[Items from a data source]

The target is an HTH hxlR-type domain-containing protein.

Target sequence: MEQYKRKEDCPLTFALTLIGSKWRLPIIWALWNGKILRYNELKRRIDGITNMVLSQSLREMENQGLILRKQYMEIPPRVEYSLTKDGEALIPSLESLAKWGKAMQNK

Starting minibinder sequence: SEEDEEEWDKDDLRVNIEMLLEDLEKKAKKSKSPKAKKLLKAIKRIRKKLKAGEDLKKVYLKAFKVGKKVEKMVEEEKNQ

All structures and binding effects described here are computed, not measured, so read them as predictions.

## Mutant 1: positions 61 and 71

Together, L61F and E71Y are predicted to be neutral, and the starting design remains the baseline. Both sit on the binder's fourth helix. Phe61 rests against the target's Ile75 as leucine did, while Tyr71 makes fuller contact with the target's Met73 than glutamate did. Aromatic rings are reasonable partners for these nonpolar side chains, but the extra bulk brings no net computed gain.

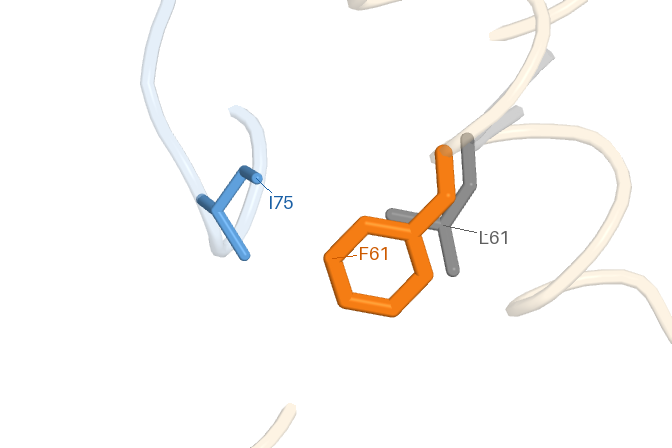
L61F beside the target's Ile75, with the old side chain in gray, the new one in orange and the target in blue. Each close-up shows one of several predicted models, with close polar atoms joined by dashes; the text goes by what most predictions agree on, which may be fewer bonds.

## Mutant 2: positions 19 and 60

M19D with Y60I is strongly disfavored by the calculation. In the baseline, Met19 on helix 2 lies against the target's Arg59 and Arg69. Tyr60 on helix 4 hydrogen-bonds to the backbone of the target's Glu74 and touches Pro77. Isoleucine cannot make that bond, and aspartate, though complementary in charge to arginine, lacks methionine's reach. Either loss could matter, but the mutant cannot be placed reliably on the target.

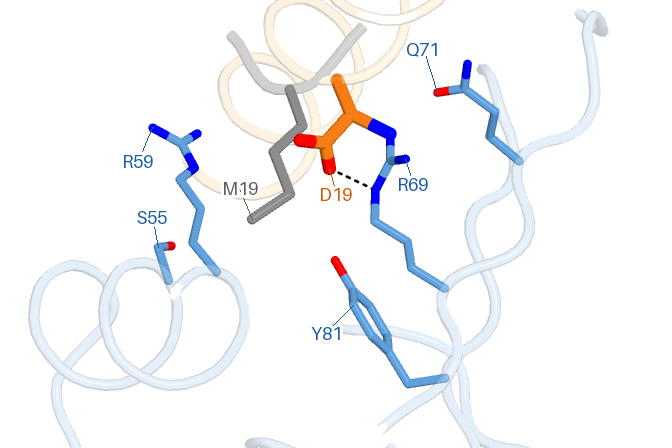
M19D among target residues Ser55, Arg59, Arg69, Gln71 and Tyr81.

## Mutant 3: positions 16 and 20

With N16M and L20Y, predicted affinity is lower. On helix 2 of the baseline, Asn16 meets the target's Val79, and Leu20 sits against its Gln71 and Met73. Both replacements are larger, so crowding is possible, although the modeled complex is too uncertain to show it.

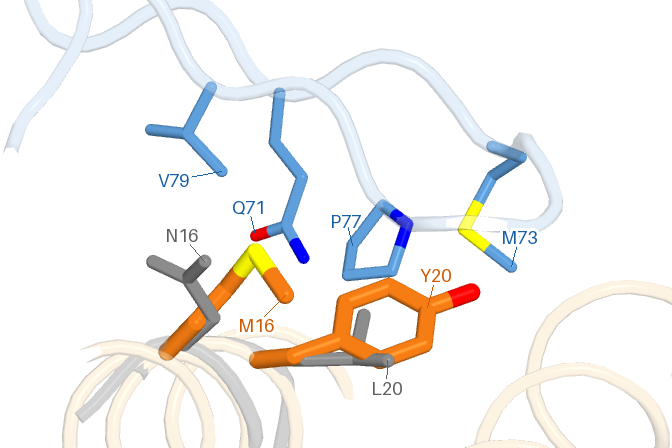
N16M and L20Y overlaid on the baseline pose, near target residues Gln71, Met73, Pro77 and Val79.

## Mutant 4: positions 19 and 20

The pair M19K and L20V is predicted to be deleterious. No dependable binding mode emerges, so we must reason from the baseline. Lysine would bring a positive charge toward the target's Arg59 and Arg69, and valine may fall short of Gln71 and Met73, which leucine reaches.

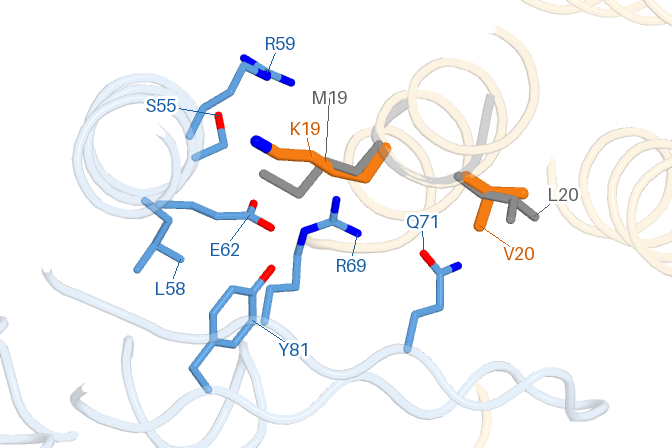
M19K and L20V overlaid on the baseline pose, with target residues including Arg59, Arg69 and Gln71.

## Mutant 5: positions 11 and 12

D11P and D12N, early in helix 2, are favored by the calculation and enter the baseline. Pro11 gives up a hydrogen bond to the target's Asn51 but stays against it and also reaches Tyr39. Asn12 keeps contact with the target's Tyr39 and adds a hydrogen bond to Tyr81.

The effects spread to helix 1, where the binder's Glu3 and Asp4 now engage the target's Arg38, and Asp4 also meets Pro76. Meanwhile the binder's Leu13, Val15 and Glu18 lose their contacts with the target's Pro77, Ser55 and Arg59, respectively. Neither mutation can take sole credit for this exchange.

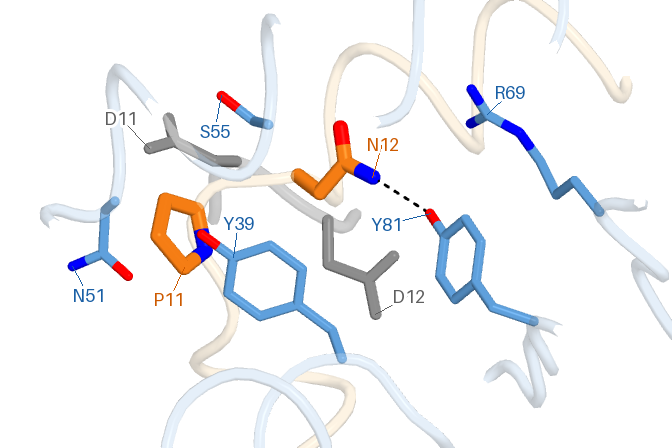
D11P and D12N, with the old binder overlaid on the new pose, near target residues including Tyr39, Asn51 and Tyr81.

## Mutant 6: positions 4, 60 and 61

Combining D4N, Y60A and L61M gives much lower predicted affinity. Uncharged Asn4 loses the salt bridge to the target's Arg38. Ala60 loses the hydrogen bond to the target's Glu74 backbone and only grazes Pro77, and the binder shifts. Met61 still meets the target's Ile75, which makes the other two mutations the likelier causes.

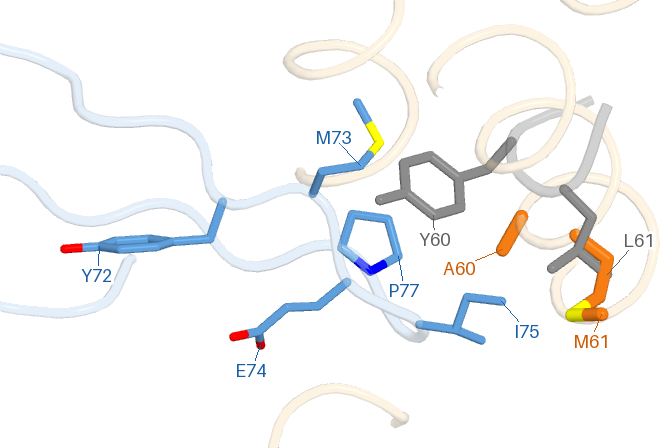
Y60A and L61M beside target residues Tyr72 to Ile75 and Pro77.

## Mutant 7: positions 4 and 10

▶ _Exercise goal_
Show every line in the entries where the string "lower" occurs.

▶ _The answer_
With N16M and L20Y, predicted affinity is lower. On helix 2 of the baseline, Asn16 meets the target's Val79, and Leu20 sits against its Gln71 and Met73. Both replacements are larger, so crowding is possible, although the modeled complex is too uncertain to show it.
Combining D4N, Y60A and L61M gives much lower predicted affinity. Uncharged Asn4 loses the salt bridge to the target's Arg38. Ala60 loses the hydrogen bond to the target's Glu74 backbone and only grazes Pro77, and the binder shifts. Met61 still meets the target's Ile75, which makes the other two mutations the likelier causes.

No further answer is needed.